Um, is it really that kosher to find out Joe Biden has used his campaign treasury for things like landscaping? The
New York Times delves into Biden's finances and reports, "Although he is among the least wealthy members of the millionaires club that is the United States Senate — he and his wife, Jill, a college professor, earn about $250,000 a year — Mr. Biden maintains a lifestyle that is more comfortable than the impression he may have given on the campaign trail. A review of his finances found that when it comes to some of his largest expenses, like the purchase and upkeep of his home and his use of Amtrak trains to get around, he has benefited from resources and relationships not available to average Americans.”
“As a secure incumbent who has rarely faced serious competition during 35 years in the Senate, Mr. Biden has been able to dip into his campaign treasury to spend thousands of dollars on home landscaping and some of his Amtrak travel between Wilmington, Del., where he lives, and Washington. And the acquisition of his waterfront property a decade ago involved wealthy businessmen and campaign supporters, some of them bankers with an interest in legislation before the Senate, who bought his old house for top dollar, sold him four acres at cost and lent him $500,000 to build his new home.”
“There is nothing to suggest Mr. Biden bent any rules in the sale, purchase and financing of his homes. Rather, he appears to have benefited at times from the simple fact of who he is: a United States senator, not just ‘Amtrak Joe,’ the train-riding everyman that the Obama-Biden campaign has deployed to rally middle-class voters."
The New York Times also looks at the issues Palin has focused on in her first 22 months as governor. "When Gov.

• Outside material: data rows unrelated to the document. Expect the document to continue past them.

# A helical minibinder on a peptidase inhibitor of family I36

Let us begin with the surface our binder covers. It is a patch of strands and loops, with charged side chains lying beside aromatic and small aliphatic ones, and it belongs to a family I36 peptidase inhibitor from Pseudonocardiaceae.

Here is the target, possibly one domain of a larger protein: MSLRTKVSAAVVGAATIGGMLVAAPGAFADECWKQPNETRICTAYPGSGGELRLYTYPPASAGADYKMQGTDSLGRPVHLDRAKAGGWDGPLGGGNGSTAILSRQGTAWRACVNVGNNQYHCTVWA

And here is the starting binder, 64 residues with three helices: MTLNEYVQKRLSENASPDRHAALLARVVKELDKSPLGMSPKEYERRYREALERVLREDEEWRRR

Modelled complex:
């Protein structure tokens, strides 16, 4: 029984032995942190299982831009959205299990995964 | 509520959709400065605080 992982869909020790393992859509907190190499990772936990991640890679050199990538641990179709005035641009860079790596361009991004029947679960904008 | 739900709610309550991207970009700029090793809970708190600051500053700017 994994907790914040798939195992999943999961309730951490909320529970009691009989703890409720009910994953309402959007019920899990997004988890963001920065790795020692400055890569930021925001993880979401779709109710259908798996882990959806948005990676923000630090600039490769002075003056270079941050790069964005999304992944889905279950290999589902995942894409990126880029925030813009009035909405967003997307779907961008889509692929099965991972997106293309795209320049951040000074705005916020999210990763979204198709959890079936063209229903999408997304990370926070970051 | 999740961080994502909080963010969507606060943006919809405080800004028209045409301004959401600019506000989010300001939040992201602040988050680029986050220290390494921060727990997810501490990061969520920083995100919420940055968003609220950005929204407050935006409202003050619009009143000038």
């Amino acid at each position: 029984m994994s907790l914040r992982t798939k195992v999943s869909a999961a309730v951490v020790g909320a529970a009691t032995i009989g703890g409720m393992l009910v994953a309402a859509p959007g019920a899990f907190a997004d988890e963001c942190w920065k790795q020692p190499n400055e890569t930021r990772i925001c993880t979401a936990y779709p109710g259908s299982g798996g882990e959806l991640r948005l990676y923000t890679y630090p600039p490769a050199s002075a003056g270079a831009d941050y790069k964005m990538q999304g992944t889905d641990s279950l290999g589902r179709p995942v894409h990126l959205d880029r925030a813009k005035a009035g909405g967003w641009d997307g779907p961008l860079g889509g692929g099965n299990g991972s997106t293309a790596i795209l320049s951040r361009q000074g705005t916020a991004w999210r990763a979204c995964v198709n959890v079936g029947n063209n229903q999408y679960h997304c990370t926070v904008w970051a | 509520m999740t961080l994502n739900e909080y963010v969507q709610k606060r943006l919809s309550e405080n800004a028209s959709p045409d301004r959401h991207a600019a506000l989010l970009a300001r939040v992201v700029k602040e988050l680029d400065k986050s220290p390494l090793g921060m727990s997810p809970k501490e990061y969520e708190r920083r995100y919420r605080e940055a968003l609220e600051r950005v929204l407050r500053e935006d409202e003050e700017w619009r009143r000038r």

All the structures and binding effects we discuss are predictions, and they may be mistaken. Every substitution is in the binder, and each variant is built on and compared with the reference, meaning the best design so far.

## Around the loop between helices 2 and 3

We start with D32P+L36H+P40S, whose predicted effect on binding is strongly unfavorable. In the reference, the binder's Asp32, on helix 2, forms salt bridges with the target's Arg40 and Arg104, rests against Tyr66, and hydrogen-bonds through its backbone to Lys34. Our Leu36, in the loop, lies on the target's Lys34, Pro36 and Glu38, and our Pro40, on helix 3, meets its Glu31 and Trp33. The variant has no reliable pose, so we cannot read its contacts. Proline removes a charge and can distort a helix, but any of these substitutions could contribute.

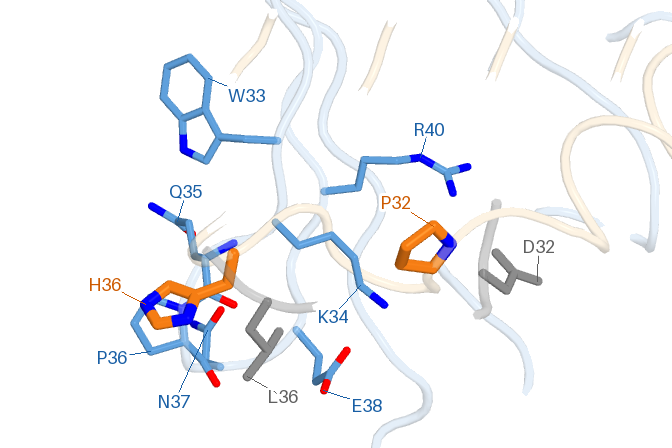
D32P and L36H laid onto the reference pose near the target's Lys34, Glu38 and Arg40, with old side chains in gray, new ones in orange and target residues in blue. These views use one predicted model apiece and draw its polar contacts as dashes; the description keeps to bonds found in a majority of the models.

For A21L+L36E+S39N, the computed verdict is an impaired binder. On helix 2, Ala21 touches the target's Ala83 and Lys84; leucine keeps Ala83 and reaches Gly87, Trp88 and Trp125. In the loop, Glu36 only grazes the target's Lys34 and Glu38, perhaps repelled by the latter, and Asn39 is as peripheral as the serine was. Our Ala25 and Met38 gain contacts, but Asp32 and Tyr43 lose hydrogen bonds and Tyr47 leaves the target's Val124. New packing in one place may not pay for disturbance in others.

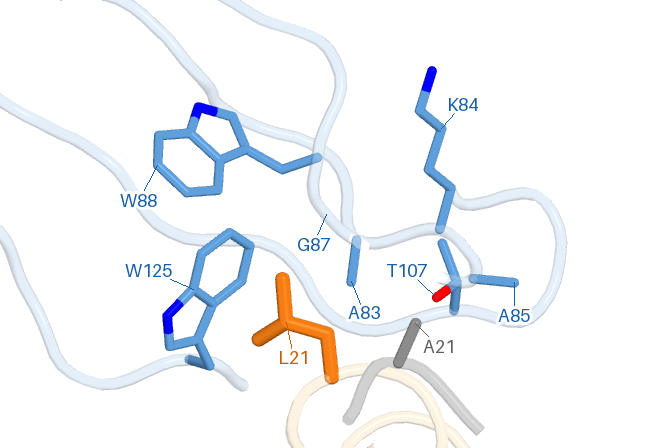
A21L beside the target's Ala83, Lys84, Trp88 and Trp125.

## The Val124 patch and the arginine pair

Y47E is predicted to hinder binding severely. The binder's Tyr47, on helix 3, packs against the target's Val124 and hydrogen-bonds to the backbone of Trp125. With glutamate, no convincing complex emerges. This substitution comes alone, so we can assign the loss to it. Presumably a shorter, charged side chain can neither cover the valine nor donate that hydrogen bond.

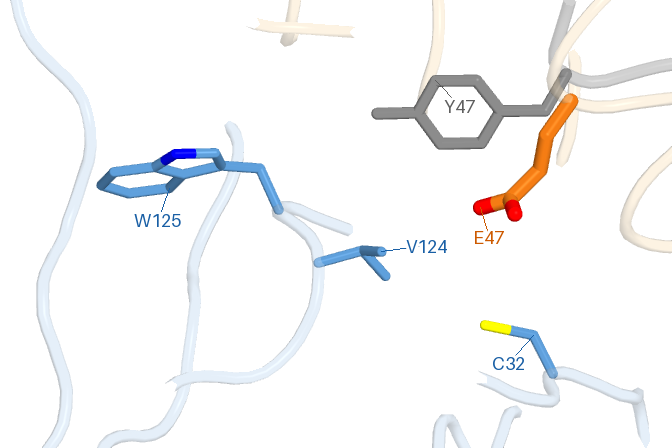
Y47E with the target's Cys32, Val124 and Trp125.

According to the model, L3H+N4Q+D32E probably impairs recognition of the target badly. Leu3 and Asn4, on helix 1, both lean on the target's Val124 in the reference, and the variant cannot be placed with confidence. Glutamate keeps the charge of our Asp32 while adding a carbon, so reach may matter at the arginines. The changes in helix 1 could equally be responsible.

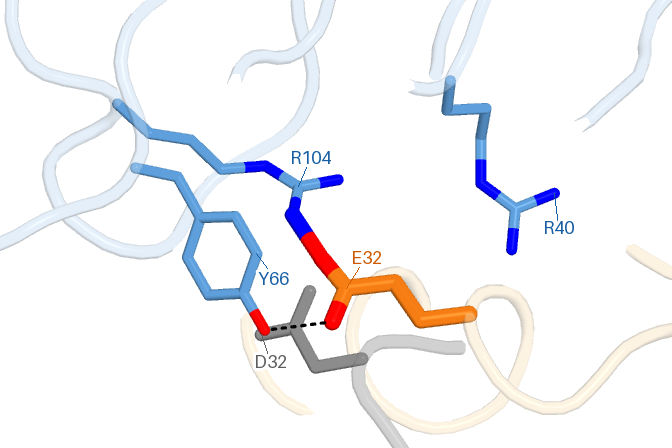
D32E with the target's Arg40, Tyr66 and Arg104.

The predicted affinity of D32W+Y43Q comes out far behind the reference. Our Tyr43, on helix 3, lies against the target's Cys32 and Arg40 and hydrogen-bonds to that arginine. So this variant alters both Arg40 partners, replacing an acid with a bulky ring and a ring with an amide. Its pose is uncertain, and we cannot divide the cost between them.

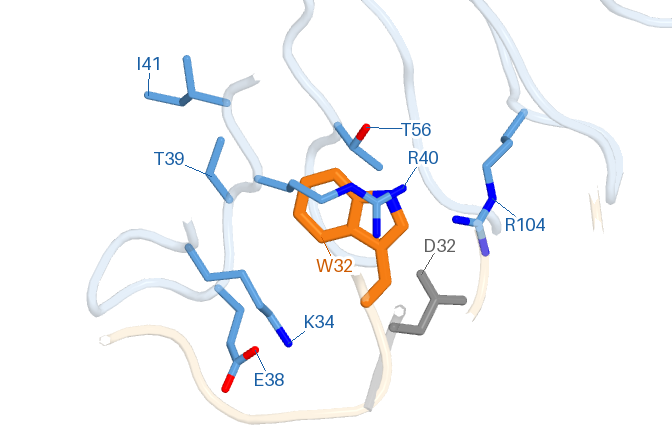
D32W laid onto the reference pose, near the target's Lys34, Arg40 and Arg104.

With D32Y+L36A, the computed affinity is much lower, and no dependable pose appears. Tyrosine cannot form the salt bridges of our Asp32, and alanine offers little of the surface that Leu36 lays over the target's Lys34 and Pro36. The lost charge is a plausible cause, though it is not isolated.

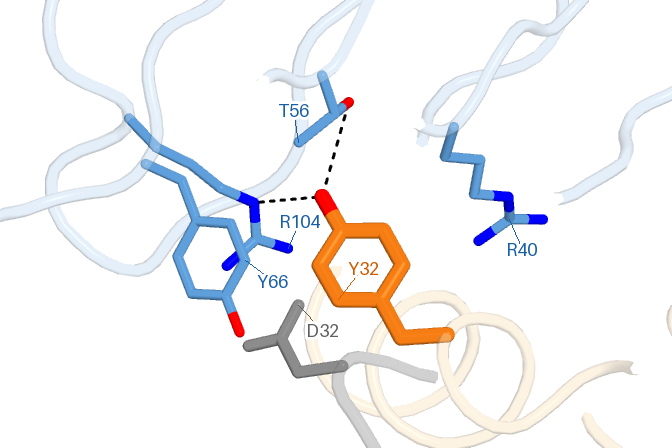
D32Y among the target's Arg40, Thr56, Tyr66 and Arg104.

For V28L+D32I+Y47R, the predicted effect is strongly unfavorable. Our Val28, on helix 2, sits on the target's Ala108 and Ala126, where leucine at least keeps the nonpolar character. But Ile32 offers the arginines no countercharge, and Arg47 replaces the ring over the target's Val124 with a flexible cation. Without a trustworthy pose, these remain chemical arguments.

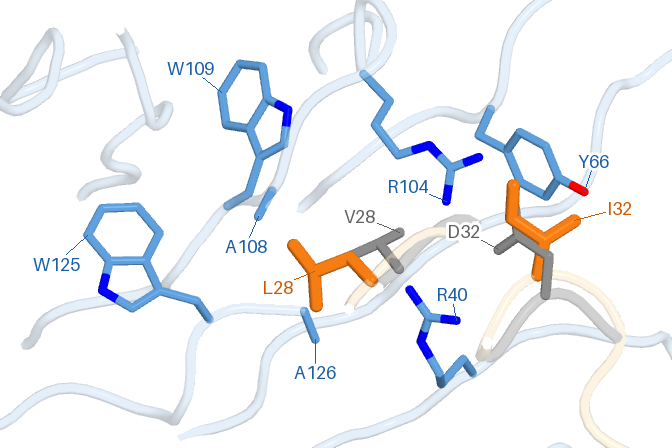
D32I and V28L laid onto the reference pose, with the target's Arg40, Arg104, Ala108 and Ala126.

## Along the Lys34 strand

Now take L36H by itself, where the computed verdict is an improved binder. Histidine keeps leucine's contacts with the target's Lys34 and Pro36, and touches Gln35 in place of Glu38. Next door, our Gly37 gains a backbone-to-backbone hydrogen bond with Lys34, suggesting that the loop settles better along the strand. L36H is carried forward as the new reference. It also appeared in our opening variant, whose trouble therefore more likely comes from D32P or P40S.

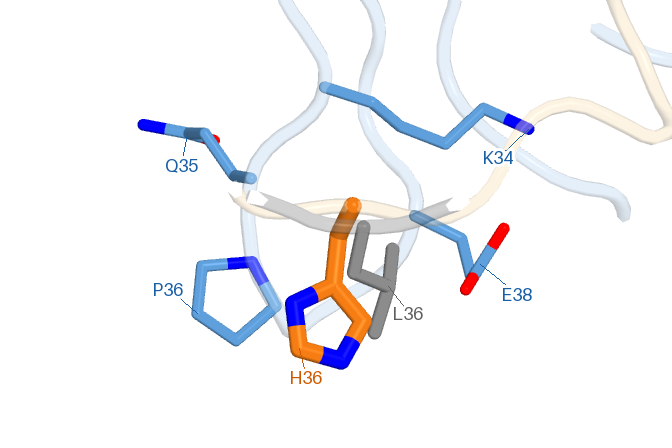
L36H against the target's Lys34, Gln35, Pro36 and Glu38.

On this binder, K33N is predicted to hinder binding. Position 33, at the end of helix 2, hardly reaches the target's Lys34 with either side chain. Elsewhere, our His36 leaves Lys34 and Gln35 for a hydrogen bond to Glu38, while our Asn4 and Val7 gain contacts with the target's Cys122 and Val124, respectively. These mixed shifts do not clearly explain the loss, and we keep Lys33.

Sarah Palin meets Senator Joseph R. Biden Jr. on Thursday in the vice-presidential debate, even her fellow Alaskans might hear for the first time some of her views on health care reform, education policy and other issues of state government. In her 22 months in office, Ms. Palin has not addressed many of those matters in a significant way, pursuing a narrower agenda rooted in Alaska’s resource-based economy.”
“Ms. Palin has approved increased spending for education and the elderly, sued the federal government for listing the polar bear as a threatened species, and pushed for a bill that would have reduced state regulation of new medical facilities. But by and large, oil and gas issues have dominated her tenure."
The AP went to Huntsville, Ala., and found… "Even in the staunchly Republican South, Palin is facing deep skepticism about her qualifications heading into Thursday night's debate with her Democratic counterpart, Sen. Joe Biden of Delaware. The wave of enthusiasm here that greeted the Alaska governor's conservative positions on social and religious issues remains in many quarters, but it has been tempered by uncertainty about her readiness, particularly among moderates."
Joe Six-Pack? "Sarah Palin and her husband have pieced together a uniquely Alaskan income that reached comfortably into six figures even before she became governor, capitalizing on valuable fishing rights, a series of land deals and a patchwork of other ventures to build an above-average lifestyle. Add up the couple's 2007 income and the estimated value of their property and investments and they appear to be worth at least $1.2 million. That would make the Palins, like Democratic vice presidential rival Joe Biden and his wife Jill, well-off but not nearly as wealthy as multimillionaire couples John and Cindy McCain and, to a lesser extent, Barack and Michelle Obama."